O. T. : Je n’ai pas travaillé cet aspect dans mon travail de fin d’études. Mais si je pouvais le retravailler, je commencerais par expliquer aux apprenants le fondement même de la langue française. Les écarts linguistiques sont assez surprenants. En effet, l’absence de genre pose une difficulté majeure et ce, pour la grande majorité des Turcs. Par exemple, avant même de préparer une séquence sur le féminin et le masculin, il serait intéressant d’expliquer aux apprenants ce qu’est un genre afin de leur faire prendre conscience que ,dans la langue française, on nomme et on catégorise les choses en genre. Si nous brûlons cette étape, cet aspect du français restera abstrait et donc difficile à assimiler. Selon moi, c’est de cette manière qu’il faut procéder et penser ces séquences d’apprentissage. Maintenant, il est important de souligner que ces mêmes séquences en français langue étrangère sont différentes car les objectifs à atteindre ne sont pas les mêmes. On s’attardera sur les besoins des apprenants et non sur un programme prédéfini.

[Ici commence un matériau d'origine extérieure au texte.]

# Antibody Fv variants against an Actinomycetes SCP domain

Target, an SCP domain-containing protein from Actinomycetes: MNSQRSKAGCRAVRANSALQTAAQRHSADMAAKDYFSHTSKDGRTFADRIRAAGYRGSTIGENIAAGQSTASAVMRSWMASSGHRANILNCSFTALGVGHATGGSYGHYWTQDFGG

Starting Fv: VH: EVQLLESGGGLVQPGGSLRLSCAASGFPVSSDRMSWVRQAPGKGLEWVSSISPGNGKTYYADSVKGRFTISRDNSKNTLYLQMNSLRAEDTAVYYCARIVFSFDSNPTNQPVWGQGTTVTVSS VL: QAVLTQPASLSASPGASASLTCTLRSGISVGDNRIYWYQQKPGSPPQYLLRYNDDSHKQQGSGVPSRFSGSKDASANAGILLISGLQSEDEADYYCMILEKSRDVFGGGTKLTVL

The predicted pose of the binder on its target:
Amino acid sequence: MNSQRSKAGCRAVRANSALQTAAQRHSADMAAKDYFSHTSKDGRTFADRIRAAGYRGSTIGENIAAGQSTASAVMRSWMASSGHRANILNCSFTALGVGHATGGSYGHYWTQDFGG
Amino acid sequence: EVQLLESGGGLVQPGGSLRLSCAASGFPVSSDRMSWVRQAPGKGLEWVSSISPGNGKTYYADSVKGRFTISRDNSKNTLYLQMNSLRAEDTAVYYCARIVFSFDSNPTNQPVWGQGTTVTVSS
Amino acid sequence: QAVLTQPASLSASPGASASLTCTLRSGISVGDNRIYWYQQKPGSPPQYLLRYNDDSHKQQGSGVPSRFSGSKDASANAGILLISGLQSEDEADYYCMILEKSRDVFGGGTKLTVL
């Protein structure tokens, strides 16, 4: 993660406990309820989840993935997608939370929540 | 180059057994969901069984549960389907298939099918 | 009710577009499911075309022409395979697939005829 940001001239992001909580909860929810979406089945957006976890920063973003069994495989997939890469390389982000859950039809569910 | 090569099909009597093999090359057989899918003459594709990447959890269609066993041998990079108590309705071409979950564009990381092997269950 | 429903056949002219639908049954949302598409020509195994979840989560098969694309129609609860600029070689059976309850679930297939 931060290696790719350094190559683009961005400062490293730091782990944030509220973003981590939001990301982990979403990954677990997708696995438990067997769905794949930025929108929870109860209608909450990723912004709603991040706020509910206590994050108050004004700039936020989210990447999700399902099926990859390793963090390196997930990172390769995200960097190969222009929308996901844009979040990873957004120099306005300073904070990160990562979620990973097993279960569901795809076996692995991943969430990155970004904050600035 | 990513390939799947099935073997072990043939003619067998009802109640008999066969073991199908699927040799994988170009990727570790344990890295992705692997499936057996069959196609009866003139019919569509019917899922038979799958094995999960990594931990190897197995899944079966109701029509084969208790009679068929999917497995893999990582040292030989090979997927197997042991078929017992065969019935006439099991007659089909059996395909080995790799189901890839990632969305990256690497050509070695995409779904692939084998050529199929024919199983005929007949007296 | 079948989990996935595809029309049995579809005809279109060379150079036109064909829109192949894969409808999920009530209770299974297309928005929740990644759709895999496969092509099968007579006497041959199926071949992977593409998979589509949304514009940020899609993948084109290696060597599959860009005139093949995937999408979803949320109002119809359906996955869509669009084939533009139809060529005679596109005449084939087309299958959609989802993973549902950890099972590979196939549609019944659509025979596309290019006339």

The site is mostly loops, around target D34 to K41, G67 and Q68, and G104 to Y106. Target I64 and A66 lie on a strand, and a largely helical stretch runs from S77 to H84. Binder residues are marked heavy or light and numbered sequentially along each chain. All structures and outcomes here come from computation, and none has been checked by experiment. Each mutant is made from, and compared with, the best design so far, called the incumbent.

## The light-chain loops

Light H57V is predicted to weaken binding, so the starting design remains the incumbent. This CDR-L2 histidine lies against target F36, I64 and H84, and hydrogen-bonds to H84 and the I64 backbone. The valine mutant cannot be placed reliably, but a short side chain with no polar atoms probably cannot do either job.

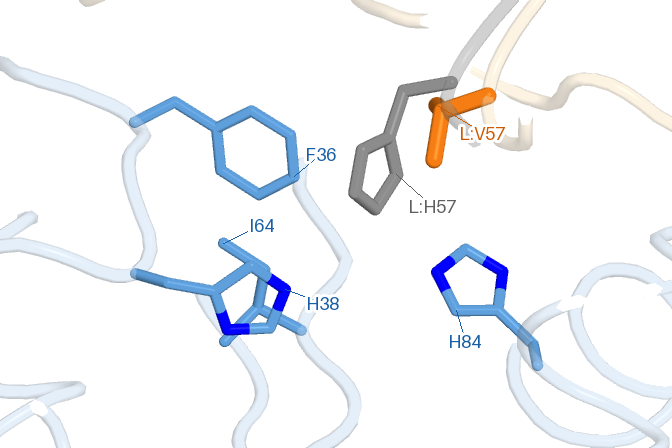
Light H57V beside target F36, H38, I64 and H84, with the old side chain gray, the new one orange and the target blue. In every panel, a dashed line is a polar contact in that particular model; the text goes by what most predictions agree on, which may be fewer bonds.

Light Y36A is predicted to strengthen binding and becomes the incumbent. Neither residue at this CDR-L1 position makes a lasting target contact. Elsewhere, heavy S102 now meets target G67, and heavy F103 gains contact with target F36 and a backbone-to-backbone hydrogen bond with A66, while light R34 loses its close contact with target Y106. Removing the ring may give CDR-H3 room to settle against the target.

J.-M. D. : Quelles sont les filières organisées pour les Turcs adultes s’ils veulent apprendre notre langue ?

O. T. : Les principales filières sont les cours du jour. Ceux-ci peuvent se donner dans des ASBL telles que Accueil et Promotions des immigrés à Marchienne-au-Pont, SIMA dans la région de Charleroi ou encore Lire et Ecrire, FUNOC,… Ces centres d’alphabétisation encadrent les apprenants. Ce ne sont pas des élèves mais des stagiaires. Je tiens à le préciser car ces filières jouent un rôle important dans l’intégration des apprenants. Le temps de leur passage, ils apprennent certes le français, mais suivent par la même occasion une formation ou sont suivis par un assistant social pour les aider à trouver un travail ainsi que leur place dans la société. Ce ne sont pas des écoles avec des cours ordinaires tels que nous les connaissons. C’est pour cela que j’expliquais précédemment que les séquences d’apprentissage sont construites en fonction des besoins et non d’un programme. Tout est dans le concret. Ce sont des adultes que nous avons face à nous et qui viennent, pour certains d’eux, de loin. L’enseignement du français langue étrangère est un enseignement à part entière.

J.-M. D. : Aurais-tu un commentaire à apporter quant à l’intégration sociale voire politique des étrangers par l’apprentissage de la langue ?

O. T. : Je n’ai pas un commentaire bien précis à formuler mais j’ajouterai que les Turcs  qui se sont intégrés, au sens propre du terme, en Belgique jouent un rôle important au sein de la communauté turque de Belgique. Ils ont pris conscience que l’intégration passe principalement par l’apprentissage de la langue du pays d’accueil. Quant au reste, comme je l’ai développé dans mon travail de fin d’études, les mentalités évoluent, les besoins sont de plus en plus nombreux et donc les Turcs (nouvelle génération d’immigrés)  sont amenés à apprendre le français.